A medida que las protestas se intensifican y los indicadores macroeconómicos se deterioran, Bolivia se asoma al abismo. Las decisiones que se tomen –o se dejen de tomar– en los próximos meses marcarán el destino de una generación.
Brújula Digital|01|05|25|
Horacio Calvo
El modelo económico estatal atraviesa una crisis sin precedentes. La caída de las reservas, la escasez de dólares y el colapso del aparato productivo revelan el agotamiento de un sistema que priorizó la retórica antes que la gestión.
El discurso de la soberanía económica, durante años bandera del oficialismo boliviano, comienza a resquebrajarse frente a la evidencia de una crisis sistémica. Bolivia ha entrado en una etapa de fragilidad sin precedentes desde el retorno a la democracia. La escasez de divisas, la inflación acumulada y las crecientes protestas sociales ilustran un país paralizado por su propia estructura.

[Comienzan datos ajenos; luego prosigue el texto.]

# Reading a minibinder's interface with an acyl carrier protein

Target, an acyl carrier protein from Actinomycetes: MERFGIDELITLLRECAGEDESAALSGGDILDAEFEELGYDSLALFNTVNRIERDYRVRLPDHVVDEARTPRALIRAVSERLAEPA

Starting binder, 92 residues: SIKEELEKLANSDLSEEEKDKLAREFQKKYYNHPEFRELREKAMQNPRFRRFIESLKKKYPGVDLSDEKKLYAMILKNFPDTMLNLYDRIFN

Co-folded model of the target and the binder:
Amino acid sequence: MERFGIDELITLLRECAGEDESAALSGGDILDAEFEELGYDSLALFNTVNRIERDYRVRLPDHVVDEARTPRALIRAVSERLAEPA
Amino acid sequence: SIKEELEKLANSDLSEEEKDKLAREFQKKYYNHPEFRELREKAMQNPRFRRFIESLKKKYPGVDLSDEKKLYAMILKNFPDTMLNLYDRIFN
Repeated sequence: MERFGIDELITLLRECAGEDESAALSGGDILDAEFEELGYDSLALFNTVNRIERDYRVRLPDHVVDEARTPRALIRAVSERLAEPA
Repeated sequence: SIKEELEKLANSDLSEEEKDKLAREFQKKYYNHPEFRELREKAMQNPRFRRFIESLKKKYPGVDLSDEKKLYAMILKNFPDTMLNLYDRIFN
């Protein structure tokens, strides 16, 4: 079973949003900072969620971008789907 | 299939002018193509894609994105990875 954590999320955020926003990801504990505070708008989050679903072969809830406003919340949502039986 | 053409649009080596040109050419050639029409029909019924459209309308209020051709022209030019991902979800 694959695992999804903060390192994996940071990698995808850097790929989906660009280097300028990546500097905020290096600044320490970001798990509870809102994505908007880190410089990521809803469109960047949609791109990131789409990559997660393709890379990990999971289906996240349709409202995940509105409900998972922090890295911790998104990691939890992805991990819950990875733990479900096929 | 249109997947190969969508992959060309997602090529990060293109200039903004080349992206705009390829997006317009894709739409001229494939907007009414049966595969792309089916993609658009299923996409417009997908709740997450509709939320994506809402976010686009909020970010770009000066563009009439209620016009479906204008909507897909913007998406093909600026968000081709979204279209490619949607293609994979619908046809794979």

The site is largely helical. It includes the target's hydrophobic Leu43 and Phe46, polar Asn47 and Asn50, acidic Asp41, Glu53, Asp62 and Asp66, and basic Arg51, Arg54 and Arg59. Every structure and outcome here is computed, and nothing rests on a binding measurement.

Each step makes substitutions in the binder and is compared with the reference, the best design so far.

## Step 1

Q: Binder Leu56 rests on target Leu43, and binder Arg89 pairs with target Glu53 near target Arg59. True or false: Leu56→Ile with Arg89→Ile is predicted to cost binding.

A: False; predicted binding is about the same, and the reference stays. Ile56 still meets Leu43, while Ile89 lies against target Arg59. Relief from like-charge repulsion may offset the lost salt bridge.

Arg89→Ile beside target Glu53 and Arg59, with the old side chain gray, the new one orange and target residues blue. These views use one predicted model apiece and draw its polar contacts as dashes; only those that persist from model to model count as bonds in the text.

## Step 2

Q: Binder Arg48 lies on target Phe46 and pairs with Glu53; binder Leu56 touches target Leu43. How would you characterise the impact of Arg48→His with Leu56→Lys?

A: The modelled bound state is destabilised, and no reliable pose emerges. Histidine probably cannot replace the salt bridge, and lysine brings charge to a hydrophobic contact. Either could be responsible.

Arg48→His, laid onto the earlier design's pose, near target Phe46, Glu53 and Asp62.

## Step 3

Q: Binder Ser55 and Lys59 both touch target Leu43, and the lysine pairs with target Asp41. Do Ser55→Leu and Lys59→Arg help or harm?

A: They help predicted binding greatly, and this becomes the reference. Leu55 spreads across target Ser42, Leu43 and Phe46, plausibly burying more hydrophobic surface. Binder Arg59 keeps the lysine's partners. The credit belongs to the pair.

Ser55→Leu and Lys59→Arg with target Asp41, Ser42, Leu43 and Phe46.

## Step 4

Los síntomas del deterioro son múltiples y acumulativos. Las reservas internacionales netas han caído a niveles históricos, el dólar escasea en el mercado formal, y la cotización en el mercado paralelo supera la oficial en más del 100%. Mientras tanto, la inflación –que Bolivia logró contener durante más de una década– ha repuntado con fuerza: el índice acumulado hasta marzo de 2025 fue del 5%, el más alto en 33 años. La carne, el arroz y el transporte interdepartamental encabezan la lista de productos encarecidos, afectando especialmente a las familias con menores ingresos.
Todo esto ocurre en un contexto de creciente incertidumbre política. El Movimiento al Socialismo (MAS), en el poder desde 2006, enfrenta su mayor crisis interna, con divisiones abiertas entre el presidente Luis Arce y el expresidente Evo Morales y el papel, todavía por precisar, de Andrónico Rodríguez. Este conflicto ha paralizado la toma de decisiones estratégicas, dejando a la economía en piloto automático y sin capacidad de reacción.

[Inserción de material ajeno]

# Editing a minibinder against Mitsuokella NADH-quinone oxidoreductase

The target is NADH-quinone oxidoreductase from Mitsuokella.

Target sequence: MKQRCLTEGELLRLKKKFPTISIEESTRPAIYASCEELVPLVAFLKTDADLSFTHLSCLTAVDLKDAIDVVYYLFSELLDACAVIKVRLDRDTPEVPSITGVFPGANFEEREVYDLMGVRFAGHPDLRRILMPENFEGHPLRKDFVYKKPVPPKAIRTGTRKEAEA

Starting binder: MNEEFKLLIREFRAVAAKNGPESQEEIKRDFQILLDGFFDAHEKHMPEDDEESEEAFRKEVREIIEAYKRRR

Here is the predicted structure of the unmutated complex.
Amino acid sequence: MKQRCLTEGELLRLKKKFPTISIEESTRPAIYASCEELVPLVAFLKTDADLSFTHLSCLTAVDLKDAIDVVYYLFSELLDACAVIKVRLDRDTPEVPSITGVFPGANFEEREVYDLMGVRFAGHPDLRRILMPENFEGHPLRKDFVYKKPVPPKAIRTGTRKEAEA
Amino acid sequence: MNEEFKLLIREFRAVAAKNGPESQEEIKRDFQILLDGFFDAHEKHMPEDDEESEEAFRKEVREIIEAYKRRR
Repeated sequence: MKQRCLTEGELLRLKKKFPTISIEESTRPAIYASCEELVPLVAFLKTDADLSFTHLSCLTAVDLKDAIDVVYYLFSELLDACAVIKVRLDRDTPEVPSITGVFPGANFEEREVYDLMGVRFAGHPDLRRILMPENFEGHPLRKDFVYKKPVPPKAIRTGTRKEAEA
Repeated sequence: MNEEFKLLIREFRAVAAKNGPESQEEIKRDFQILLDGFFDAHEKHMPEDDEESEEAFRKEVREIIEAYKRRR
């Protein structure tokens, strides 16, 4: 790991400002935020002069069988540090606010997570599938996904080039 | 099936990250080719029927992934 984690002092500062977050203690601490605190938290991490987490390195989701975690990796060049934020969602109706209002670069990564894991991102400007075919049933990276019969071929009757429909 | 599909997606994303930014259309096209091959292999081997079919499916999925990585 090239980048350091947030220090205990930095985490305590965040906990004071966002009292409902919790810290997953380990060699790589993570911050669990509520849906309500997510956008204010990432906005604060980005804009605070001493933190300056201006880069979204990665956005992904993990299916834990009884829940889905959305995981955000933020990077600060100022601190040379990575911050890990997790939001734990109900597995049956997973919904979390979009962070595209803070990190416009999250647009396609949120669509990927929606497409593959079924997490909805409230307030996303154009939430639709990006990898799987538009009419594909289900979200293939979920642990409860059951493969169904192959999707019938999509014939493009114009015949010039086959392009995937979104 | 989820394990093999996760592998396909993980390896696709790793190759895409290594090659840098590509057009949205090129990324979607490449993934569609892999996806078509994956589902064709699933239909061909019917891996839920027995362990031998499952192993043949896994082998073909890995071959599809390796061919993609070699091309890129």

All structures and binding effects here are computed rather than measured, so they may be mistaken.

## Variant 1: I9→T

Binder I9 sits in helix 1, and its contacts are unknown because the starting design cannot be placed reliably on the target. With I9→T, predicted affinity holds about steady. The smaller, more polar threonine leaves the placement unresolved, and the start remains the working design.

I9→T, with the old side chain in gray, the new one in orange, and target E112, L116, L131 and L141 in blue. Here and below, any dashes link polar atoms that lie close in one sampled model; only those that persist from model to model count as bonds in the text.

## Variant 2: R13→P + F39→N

En lugar de atender el colapso con medidas técnicas, el Ejecutivo ha optado por redoblar su narrativa altamente ideologizada. Las restricciones a las exportaciones, los subsidios a los hidrocarburos y los controles de precios son medidas que, si bien buscan proteger a la población, terminan agravando la escasez y desincentivando la producción.

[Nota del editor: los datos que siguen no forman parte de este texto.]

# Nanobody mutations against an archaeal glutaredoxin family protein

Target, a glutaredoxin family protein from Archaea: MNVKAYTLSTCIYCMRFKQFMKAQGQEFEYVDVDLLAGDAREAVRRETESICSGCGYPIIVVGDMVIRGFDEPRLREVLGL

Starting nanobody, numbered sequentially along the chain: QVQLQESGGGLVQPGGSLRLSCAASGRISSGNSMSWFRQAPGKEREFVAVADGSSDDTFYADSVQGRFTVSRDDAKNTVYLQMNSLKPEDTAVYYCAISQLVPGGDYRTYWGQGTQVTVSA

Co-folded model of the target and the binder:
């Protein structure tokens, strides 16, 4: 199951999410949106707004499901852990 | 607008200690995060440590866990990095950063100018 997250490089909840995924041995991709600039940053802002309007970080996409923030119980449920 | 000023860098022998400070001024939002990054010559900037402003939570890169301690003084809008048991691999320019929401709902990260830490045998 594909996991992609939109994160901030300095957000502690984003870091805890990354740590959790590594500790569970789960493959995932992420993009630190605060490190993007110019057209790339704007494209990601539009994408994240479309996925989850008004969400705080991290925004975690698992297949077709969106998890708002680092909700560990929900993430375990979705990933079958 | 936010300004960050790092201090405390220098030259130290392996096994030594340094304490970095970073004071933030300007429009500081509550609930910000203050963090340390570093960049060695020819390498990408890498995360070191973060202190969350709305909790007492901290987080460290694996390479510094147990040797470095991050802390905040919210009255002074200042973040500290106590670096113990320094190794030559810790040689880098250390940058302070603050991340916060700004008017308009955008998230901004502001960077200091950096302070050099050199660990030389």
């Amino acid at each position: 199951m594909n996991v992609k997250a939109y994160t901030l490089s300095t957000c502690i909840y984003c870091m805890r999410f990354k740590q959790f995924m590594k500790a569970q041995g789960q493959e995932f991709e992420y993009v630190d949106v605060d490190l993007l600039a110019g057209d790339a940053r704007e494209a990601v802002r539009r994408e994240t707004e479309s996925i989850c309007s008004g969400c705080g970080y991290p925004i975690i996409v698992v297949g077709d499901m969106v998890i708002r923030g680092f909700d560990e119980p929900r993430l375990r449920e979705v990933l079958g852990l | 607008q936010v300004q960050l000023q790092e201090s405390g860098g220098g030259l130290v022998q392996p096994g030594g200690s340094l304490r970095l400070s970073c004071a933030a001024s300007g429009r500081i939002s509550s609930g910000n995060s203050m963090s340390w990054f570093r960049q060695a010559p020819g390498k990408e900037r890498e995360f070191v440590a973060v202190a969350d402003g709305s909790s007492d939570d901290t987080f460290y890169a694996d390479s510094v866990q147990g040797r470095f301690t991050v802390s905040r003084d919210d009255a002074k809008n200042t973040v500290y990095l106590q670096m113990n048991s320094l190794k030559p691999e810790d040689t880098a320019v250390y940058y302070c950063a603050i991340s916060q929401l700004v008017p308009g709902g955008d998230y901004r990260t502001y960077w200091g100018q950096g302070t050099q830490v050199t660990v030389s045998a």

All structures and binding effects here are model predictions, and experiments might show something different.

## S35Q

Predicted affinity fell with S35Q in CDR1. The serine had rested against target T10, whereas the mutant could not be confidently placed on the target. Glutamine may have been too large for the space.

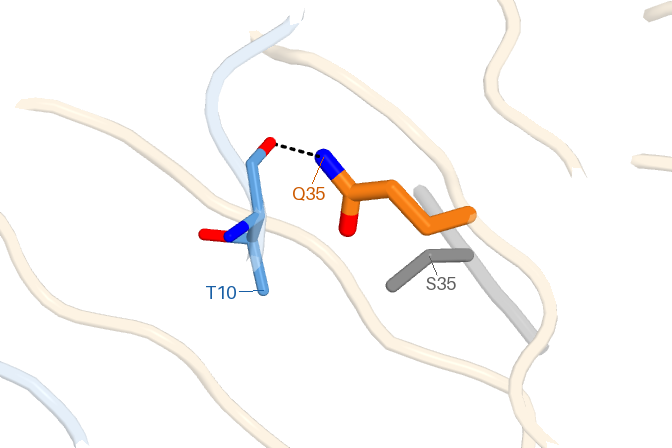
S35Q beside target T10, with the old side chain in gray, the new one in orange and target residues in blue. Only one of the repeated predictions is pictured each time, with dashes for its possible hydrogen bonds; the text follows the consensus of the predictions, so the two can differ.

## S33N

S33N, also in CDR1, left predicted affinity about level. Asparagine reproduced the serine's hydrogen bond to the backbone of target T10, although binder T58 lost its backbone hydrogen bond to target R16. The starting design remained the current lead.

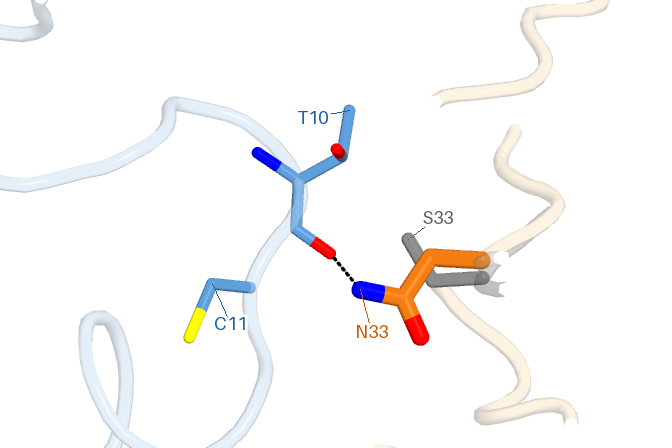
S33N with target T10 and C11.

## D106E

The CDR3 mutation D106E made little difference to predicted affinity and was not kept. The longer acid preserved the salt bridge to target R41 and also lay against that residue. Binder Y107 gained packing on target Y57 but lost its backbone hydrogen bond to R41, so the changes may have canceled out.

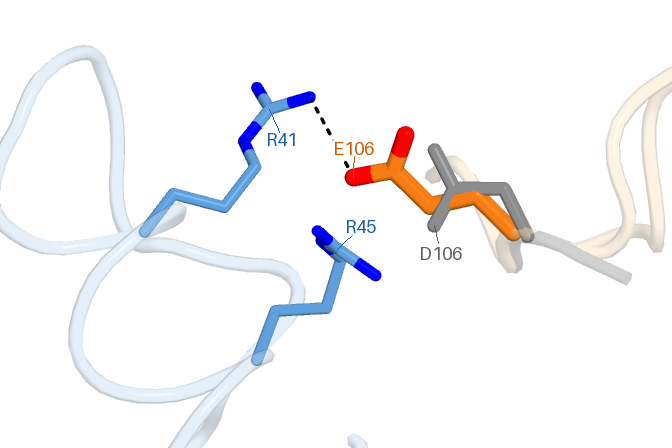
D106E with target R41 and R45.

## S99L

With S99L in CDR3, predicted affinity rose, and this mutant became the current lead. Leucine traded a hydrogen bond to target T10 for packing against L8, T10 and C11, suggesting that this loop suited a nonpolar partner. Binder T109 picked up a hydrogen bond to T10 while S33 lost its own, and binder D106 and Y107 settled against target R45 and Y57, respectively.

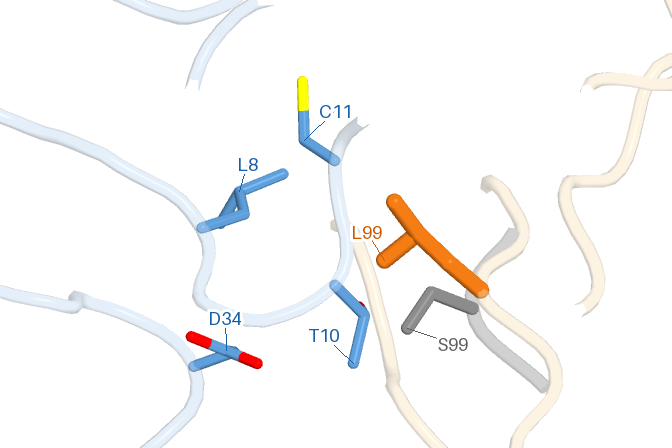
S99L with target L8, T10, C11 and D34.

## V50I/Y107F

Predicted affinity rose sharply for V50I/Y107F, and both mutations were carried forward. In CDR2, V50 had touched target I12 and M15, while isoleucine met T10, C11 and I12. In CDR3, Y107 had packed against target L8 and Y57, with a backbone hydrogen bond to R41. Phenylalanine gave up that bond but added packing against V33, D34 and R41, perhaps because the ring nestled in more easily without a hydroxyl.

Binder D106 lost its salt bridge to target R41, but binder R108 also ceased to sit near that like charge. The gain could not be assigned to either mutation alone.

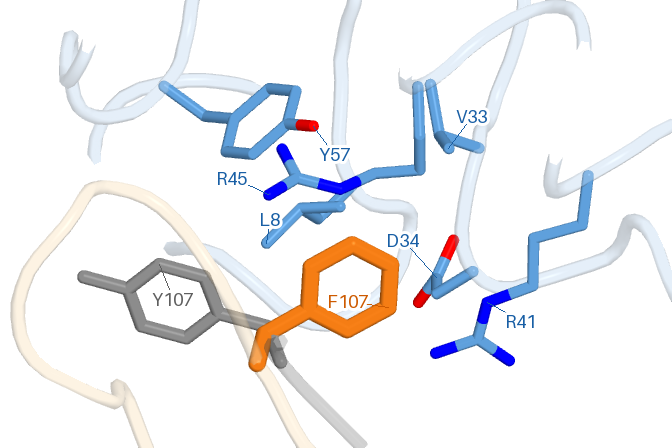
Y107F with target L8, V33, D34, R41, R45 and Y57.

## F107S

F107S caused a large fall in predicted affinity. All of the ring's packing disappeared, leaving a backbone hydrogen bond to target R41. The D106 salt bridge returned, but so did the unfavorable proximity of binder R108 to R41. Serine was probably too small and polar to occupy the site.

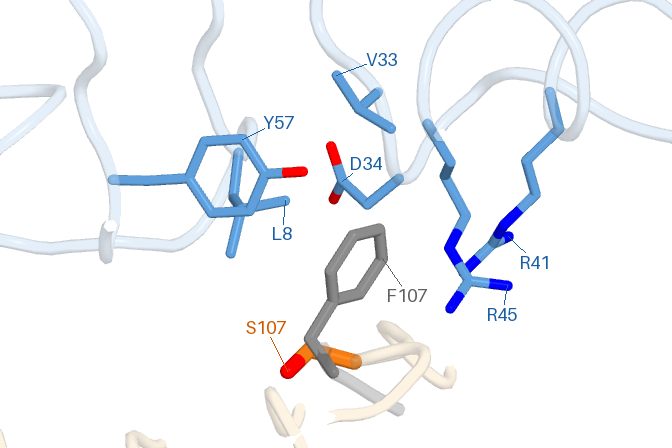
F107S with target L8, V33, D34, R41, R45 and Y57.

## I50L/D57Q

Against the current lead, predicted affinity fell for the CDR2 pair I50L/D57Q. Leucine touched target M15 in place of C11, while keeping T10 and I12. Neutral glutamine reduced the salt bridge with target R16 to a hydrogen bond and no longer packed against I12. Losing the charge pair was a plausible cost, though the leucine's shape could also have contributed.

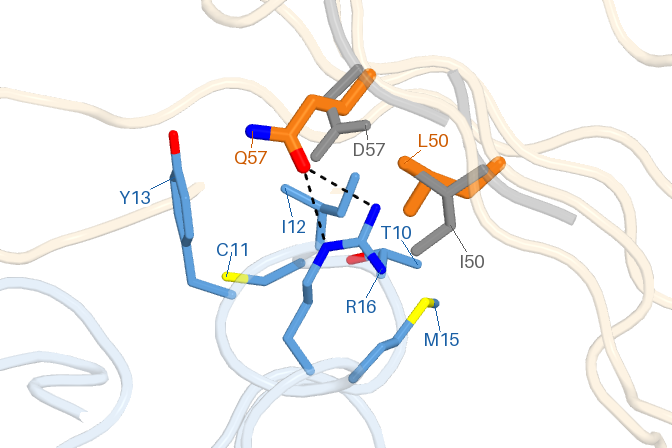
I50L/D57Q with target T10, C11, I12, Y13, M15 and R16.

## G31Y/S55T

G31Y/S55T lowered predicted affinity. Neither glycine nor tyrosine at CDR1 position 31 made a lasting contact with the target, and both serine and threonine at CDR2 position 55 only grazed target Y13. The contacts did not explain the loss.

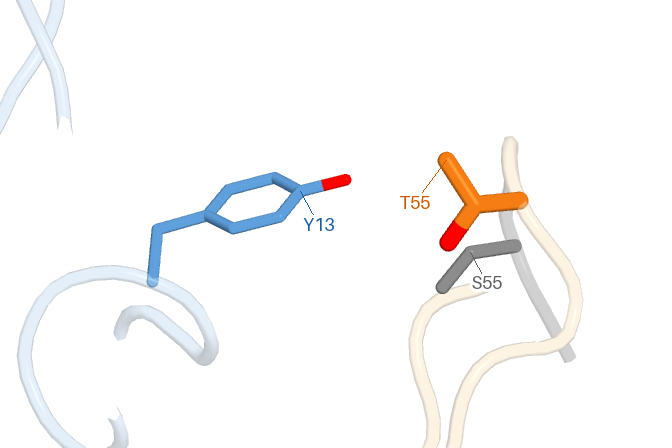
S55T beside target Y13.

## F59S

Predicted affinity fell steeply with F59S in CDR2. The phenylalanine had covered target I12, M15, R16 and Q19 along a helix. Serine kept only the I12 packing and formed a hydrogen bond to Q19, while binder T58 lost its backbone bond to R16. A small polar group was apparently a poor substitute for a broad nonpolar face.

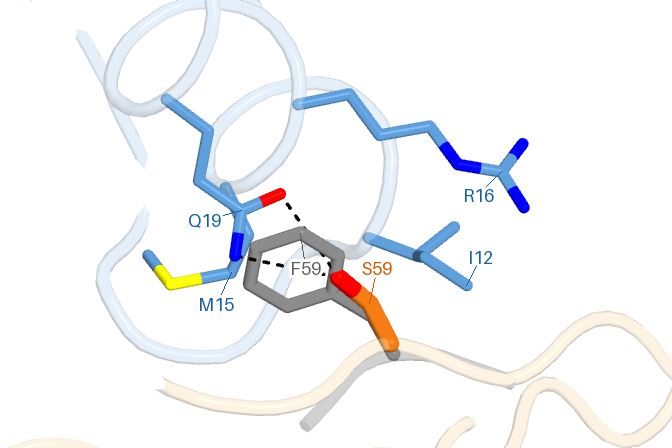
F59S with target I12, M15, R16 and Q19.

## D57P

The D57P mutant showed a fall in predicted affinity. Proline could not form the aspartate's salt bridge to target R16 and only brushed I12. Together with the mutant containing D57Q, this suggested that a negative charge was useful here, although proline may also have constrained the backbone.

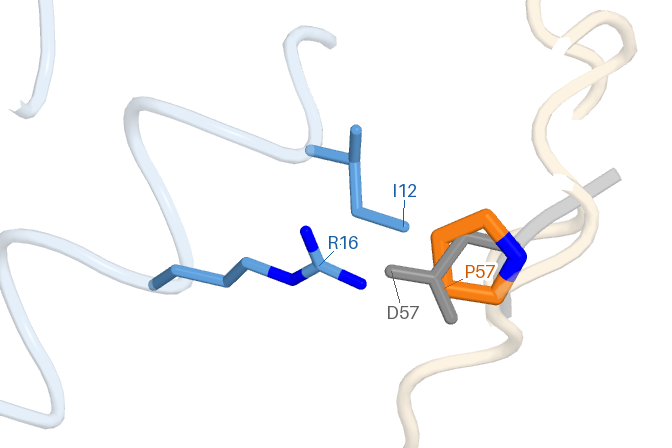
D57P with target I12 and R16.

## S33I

El modelo de economía estatal, sostenido durante años por la bonanza gasífera, hoy muestra sus limitaciones. La falta de inversión en exploración, sumada a contratos poco competitivos, ha reducido los volúmenes de exportación de gas a menos de la mitad respecto a su pico histórico. Sin divisas, el Banco Central ha limitado la venta de dólares, generando un mercado negro que crece a la sombra de la desesperación.
El país necesita con urgencia un cambio de paradigma. El deterioro económico no se resolverá desde la confrontación política ni con retórica antiimperialista. Requiere, en cambio, una apuesta decidida por la eficiencia: por políticas públicas basadas en evidencia, responsables fiscalmente y orientadas a recuperar la confianza.
Esto implica revisar el gasto público, flexibilizar el entorno regulatorio para atraer inversión privada, diversificar la matriz productiva y recuperar la institucionalidad. También exige una nueva generación de líderes –tanto en el oficialismo como en la oposición– que privilegien la gestión por sobre la ideología.
La historia económica reciente de América Latina está llena de ejemplos de países que, tras un ciclo de estatismo ideologizado, lograron estabilizarse apostando por el pragmatismo. Bolivia no puede permitirse seguir ignorando esas lecciones.
A medida que las protestas se intensifican y los indicadores macroeconómicos se deterioran, Bolivia se asoma al abismo. Las decisiones que se tomen –o se dejen de tomar– en los próximos meses marcarán el destino de una generación.
Ante ese escenario, la disyuntiva es clara: continuar aferrados a un modelo que ya no ofrece respuestas, o asumir el reto de una transformación real, que ponga la eficiencia, la transparencia y el interés nacional por encima de cualquier bandera partidaria.